I have tried some Furutech and Neotech bananas but to these ears they did not compete with any of the above products.

Hope you find it useful - Steve
Never had an issue with the Furutech locking bananas that came standard with my speaker cables. Finger tight is the rule and the sound is wonderful. 👍

All the best,
Nonoise
Post removed 
I like bananas too, for a snug fit and easy to remove and replace.Bare wire would be my second choice,no worries if the binding posts are close together and the spades are in danger of touching.
Low mass BFA bananas are my choice and have been for the last 20 years. My first experience with them was the Nordost Z-plug on their Super Flatline Speaker cables. Since then, I've purchased similar low-mass BFA bananas and soldered them on my own cables. Right now I'm using The "No Frills" Audioquest Type-4 speaker cables from Audio Advisor, built with BFA bananas. Great value IMHO.
With decent high purity OFC I find bare wire is fine due to its low oxidation levels.

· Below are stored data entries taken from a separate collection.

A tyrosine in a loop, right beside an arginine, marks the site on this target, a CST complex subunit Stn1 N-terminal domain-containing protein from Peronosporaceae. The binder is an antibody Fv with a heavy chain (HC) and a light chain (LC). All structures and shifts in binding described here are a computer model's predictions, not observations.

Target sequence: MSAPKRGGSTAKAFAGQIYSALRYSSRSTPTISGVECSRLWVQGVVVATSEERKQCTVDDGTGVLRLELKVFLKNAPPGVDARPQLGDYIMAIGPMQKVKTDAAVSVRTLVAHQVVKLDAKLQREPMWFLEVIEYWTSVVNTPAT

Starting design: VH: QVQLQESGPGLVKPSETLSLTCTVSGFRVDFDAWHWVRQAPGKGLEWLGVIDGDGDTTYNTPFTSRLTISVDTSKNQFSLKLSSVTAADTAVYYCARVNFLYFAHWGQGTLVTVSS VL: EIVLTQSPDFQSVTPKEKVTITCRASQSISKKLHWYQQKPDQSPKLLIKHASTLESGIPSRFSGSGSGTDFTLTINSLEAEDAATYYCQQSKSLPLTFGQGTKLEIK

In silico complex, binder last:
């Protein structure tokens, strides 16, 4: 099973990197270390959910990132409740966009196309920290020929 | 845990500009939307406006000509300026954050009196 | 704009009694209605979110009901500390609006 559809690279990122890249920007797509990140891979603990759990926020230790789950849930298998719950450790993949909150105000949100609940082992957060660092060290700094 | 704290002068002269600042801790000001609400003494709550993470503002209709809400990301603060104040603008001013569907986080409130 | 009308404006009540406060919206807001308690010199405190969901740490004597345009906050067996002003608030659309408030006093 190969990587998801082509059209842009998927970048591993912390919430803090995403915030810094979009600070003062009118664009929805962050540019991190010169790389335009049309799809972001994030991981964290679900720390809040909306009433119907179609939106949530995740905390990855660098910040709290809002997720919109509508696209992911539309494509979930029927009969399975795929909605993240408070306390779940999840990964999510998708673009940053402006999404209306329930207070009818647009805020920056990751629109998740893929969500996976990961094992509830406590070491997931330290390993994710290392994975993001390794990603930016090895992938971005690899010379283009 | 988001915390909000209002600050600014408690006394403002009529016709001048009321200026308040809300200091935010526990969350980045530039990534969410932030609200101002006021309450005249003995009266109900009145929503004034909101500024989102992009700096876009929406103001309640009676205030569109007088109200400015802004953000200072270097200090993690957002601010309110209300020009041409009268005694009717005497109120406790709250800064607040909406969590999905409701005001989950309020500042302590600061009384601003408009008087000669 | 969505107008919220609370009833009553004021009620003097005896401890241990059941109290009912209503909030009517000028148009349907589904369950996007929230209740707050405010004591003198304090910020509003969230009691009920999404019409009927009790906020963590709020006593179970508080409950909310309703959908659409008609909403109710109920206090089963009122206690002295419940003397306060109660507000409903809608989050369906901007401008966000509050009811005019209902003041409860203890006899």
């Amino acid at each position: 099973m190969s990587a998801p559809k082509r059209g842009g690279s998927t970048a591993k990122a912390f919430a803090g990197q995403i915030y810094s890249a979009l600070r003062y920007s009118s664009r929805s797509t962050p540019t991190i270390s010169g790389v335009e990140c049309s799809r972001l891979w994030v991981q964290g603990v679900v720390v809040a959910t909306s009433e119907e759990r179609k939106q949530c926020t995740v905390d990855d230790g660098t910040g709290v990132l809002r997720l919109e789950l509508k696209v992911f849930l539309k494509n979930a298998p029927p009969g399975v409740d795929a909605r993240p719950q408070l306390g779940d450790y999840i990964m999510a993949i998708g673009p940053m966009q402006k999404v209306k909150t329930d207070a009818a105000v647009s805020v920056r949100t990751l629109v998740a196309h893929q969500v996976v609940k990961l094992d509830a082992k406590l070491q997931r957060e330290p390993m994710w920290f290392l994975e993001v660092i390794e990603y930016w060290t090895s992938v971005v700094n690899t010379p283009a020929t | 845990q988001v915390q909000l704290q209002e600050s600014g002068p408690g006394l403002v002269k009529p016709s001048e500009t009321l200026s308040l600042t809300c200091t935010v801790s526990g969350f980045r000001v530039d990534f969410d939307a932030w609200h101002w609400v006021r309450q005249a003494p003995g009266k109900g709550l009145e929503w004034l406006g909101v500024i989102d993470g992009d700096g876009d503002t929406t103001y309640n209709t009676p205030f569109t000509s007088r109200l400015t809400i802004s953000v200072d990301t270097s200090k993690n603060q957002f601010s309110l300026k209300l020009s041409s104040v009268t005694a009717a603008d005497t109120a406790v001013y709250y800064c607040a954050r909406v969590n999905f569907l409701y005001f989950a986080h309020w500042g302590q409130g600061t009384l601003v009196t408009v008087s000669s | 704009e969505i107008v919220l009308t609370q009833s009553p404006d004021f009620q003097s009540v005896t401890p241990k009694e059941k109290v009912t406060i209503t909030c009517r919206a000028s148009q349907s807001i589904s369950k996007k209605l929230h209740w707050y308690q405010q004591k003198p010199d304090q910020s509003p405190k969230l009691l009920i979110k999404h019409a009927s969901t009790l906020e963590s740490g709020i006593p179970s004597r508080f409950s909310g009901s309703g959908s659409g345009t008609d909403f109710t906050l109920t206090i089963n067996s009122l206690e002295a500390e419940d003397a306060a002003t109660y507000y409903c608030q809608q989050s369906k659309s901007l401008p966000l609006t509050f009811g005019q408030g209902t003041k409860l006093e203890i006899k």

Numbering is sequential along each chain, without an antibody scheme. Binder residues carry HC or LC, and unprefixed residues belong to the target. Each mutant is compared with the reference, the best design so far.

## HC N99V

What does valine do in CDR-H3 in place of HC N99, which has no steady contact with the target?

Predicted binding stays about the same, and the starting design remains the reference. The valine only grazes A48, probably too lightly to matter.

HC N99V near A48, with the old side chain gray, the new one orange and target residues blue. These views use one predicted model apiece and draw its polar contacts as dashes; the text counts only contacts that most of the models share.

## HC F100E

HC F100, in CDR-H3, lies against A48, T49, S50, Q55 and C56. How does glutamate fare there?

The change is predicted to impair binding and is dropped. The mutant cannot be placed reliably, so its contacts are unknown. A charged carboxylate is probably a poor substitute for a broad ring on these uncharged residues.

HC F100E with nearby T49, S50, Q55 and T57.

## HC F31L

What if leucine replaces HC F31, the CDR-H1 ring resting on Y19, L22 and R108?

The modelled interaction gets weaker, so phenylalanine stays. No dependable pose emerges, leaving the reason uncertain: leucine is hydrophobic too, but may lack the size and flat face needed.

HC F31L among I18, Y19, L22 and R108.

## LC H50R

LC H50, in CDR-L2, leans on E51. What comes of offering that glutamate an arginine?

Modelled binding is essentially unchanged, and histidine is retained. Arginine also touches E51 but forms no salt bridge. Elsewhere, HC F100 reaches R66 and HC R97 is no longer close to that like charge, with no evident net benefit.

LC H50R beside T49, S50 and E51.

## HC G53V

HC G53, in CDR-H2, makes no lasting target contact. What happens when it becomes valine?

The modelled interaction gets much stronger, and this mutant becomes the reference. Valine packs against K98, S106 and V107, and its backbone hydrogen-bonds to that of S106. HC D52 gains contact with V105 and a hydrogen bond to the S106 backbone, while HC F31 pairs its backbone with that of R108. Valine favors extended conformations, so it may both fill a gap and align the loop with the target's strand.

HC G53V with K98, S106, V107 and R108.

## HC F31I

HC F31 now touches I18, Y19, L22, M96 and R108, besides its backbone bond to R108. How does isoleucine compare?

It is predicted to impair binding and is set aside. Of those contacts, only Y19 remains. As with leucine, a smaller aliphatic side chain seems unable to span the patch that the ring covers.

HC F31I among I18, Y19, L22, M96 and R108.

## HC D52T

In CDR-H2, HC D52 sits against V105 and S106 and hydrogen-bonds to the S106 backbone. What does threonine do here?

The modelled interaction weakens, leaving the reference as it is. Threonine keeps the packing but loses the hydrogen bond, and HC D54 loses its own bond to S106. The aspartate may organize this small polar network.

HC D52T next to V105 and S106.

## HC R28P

If you want connectors then get tarnish resistant ones that are also air tight giving the cable little or no chance to oxidise. Soldering can have it's own issues, as I discovered with that horrible Linn and Naim cables we were recommended back then. 

I'm pretty sure that although the differences in resistance would be negligible in either case I prefer bare wire as it's cheaper and infinitely more practical.
I've had the best luck with BFA bananas. They have a very large contact area and if they do loosen from repeated insertions it's easy to adjust the tension with a pair of needle-nosed pliers.
Bananas IMHO are the least likely to loosen.

Spades are good, but only with soft metals. Using very hard terminals, and/or very hard spades leads to easy to loosen connections. WBT makes a type of spring loaded spade I like a great deal.

Otherwise, I like the low mass WBT type of locking banana best. I tried Furutech and they were literally garbage.
Connectors always impart their own sonic signature. Having said that, I've tried bare wire, spade and banana connectors and each sounded good in the context of the system I had then. 

Once I accepted that connectors have their own sound, it's easy to accept the sound of the cable, should they come with connectors. Having said that, I find well made bananas to be a fine choice to go with.